SASRA: Semantically-aware Spatio-temporal Reasoning Agent for Vision-and-Language Navigation in Continuous Environments
SRI International has developed a new learning-based approach to enable the mobile robot to resemble human capabilities in semantic understanding. The robot can employ semantic scene structures to reason about the world and pay particular attention to relevant semantic landmarks to develop navigation strategies. The robot can also efficiently learn from past experiences to explore new environments, such as discovering common semantic scene entities that can be generalized to similar but previously unseen places.
This approach can be adapted to a variety of applications. SRI has developed novel deep reinforcement learning (DRL) techniques to incorporate real-time semantic scene information for improving learning-based autonomous navigation in new unknown environments. DRL techniques have the potential to outperform the classical solutions; however, they come at a significantly increased computation load. By encoding explicit scene semantics into a map  or a graph representation , SRI’s approach performs better or comparable results to the existing learning-based solutions but under a clear time or computational budget.

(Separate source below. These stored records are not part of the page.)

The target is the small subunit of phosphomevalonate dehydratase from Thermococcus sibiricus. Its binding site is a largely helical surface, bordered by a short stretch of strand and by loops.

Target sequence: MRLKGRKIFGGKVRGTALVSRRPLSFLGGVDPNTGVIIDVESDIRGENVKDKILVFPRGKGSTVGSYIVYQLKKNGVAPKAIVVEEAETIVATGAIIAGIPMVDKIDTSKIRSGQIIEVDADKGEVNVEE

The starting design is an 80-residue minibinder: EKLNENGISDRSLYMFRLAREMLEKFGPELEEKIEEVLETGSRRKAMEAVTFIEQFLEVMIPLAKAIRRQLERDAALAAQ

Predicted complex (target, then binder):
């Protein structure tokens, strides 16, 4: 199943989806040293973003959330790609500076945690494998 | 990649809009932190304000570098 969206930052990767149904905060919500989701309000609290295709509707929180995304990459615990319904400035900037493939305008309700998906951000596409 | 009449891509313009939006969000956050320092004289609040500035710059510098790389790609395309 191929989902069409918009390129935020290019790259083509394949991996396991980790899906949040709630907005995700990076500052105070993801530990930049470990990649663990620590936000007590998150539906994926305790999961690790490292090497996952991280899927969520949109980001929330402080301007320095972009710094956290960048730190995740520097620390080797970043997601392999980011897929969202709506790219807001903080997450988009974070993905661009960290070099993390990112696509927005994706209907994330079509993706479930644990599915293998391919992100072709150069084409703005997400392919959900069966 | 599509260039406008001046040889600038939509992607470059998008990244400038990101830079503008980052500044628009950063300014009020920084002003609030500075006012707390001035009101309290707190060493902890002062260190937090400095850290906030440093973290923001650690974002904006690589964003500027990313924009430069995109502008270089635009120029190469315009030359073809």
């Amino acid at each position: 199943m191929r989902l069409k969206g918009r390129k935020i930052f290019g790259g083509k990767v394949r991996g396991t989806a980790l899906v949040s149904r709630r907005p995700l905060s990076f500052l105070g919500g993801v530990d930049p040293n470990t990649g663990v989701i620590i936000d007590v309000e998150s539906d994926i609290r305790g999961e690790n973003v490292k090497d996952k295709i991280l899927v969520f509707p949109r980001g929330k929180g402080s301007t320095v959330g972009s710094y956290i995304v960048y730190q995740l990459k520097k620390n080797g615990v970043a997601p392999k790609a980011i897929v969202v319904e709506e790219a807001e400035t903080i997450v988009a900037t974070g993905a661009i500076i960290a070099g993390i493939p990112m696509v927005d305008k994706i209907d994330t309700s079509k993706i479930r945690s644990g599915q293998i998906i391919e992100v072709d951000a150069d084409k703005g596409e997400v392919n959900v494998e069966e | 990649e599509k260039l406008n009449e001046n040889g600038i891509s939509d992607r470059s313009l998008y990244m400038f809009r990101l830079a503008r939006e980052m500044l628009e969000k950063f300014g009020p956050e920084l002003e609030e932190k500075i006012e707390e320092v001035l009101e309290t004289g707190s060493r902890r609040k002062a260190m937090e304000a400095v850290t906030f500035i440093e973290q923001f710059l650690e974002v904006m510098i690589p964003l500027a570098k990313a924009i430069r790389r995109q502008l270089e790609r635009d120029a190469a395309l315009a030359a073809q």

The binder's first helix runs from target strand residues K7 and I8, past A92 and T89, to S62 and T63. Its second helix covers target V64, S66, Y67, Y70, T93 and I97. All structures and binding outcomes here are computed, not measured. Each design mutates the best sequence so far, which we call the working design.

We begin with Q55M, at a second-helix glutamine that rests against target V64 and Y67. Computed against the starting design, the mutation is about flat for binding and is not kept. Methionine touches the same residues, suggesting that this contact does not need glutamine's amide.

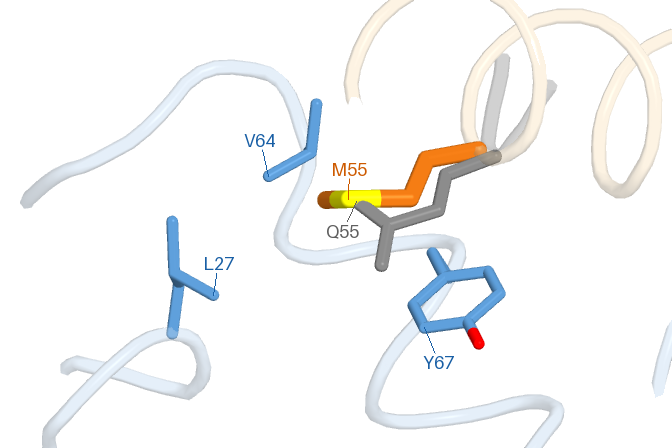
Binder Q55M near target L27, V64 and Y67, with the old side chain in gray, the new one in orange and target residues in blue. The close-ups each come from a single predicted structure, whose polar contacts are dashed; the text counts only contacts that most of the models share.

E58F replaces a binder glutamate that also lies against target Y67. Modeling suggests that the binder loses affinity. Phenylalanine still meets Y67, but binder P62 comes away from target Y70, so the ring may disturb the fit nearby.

SRI has utilized this approach to create a new vision-and-language navigation (VLN) framework  called SASRA (Semantically-Aware Spatio-temporal Reasoning Agent). VLN requires an autonomous robot to follow natural language instructions from humans in unseen environments. Existing learning-based methods struggle as they primarily focus on raw visual observation and lack semantic reasoning capabilities that are crucial in generalizing to new environments. To overcome these limitations, SRI developed a temporal memory by building a dynamic semantic map and performing cross-modal grounding to align map and language modalities, enabling more effective VLN results.